Activity
Please return every line of the records below that holds the word "family".

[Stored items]
*-*-*
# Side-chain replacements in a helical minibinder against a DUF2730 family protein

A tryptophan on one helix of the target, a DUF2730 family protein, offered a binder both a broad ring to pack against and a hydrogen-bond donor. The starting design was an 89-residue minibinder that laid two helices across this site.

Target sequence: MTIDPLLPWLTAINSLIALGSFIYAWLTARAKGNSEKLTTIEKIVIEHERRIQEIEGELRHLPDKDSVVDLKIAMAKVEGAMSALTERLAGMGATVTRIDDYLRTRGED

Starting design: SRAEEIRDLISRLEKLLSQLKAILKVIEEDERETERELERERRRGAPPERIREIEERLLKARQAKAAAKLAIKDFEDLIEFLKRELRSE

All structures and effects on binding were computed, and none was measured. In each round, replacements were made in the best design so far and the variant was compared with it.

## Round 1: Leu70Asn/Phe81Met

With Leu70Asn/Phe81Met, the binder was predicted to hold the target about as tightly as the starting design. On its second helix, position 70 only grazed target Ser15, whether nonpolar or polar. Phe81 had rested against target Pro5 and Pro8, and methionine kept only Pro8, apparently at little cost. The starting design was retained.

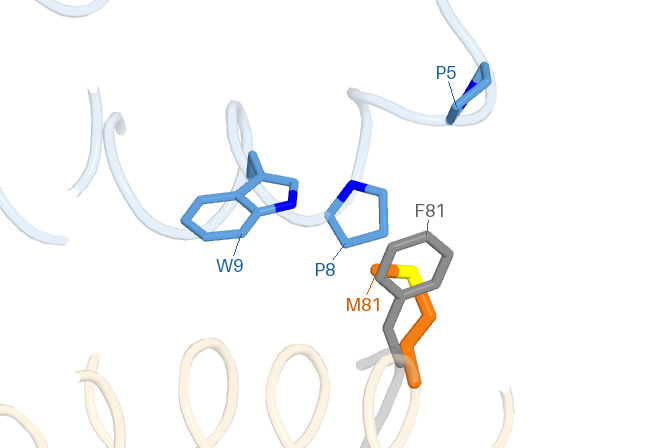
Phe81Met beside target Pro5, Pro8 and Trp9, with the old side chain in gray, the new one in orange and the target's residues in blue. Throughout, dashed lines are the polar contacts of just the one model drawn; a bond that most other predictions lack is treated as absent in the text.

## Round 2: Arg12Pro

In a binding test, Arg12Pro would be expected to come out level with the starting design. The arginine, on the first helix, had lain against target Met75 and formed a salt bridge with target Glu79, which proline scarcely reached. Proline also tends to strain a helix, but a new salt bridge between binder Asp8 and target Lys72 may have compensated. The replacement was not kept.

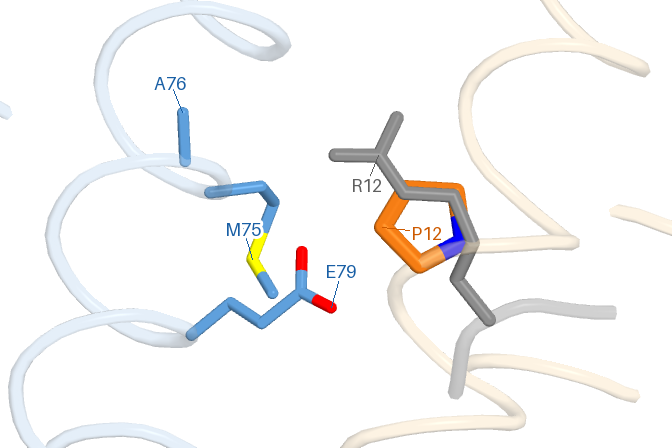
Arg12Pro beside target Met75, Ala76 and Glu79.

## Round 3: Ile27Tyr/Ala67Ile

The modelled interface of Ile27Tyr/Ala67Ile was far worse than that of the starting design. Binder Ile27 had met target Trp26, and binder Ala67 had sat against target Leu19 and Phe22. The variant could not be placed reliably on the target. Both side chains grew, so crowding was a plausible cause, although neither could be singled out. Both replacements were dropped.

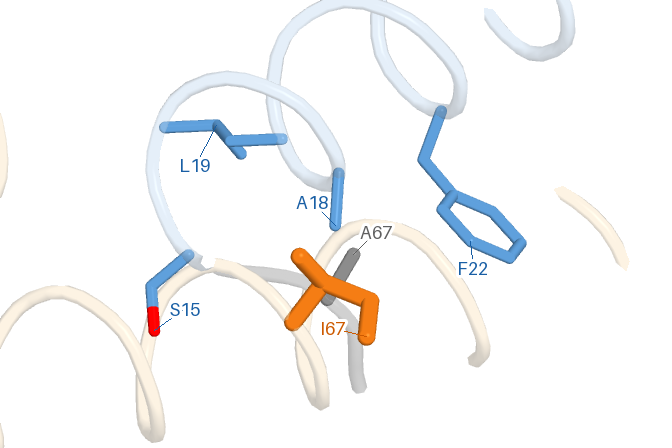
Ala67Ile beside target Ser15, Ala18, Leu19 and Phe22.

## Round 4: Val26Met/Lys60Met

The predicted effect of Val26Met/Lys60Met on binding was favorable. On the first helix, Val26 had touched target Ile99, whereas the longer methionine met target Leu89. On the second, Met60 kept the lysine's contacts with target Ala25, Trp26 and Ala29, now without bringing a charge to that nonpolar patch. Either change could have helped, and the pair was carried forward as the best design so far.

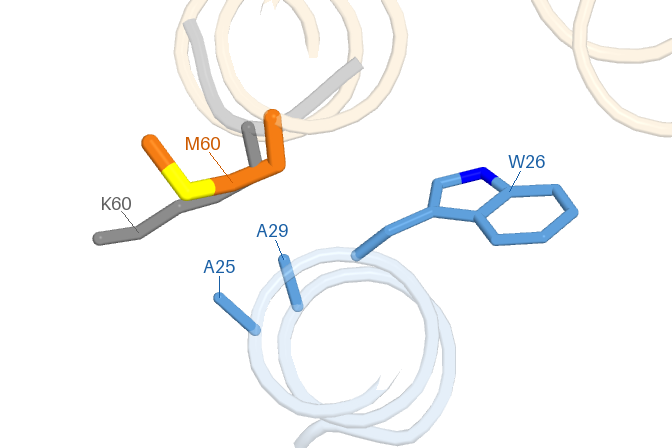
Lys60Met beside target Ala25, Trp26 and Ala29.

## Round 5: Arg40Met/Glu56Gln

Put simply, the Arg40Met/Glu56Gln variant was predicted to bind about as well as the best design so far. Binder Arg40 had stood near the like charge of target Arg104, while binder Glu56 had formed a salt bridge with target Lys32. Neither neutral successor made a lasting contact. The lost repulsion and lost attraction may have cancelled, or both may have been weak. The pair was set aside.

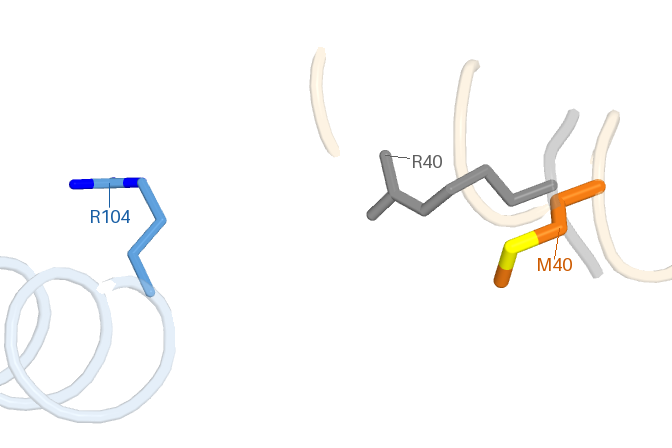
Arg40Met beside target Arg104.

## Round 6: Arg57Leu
*-*-*
Solution for this problem
# Side-chain replacements in a helical minibinder against a DUF2730 family protein
A tryptophan on one helix of the target, a DUF2730 family protein, offered a binder both a broad ring to pack against and a hydrogen-bond donor. The starting design was an 89-residue minibinder that laid two helices across this site.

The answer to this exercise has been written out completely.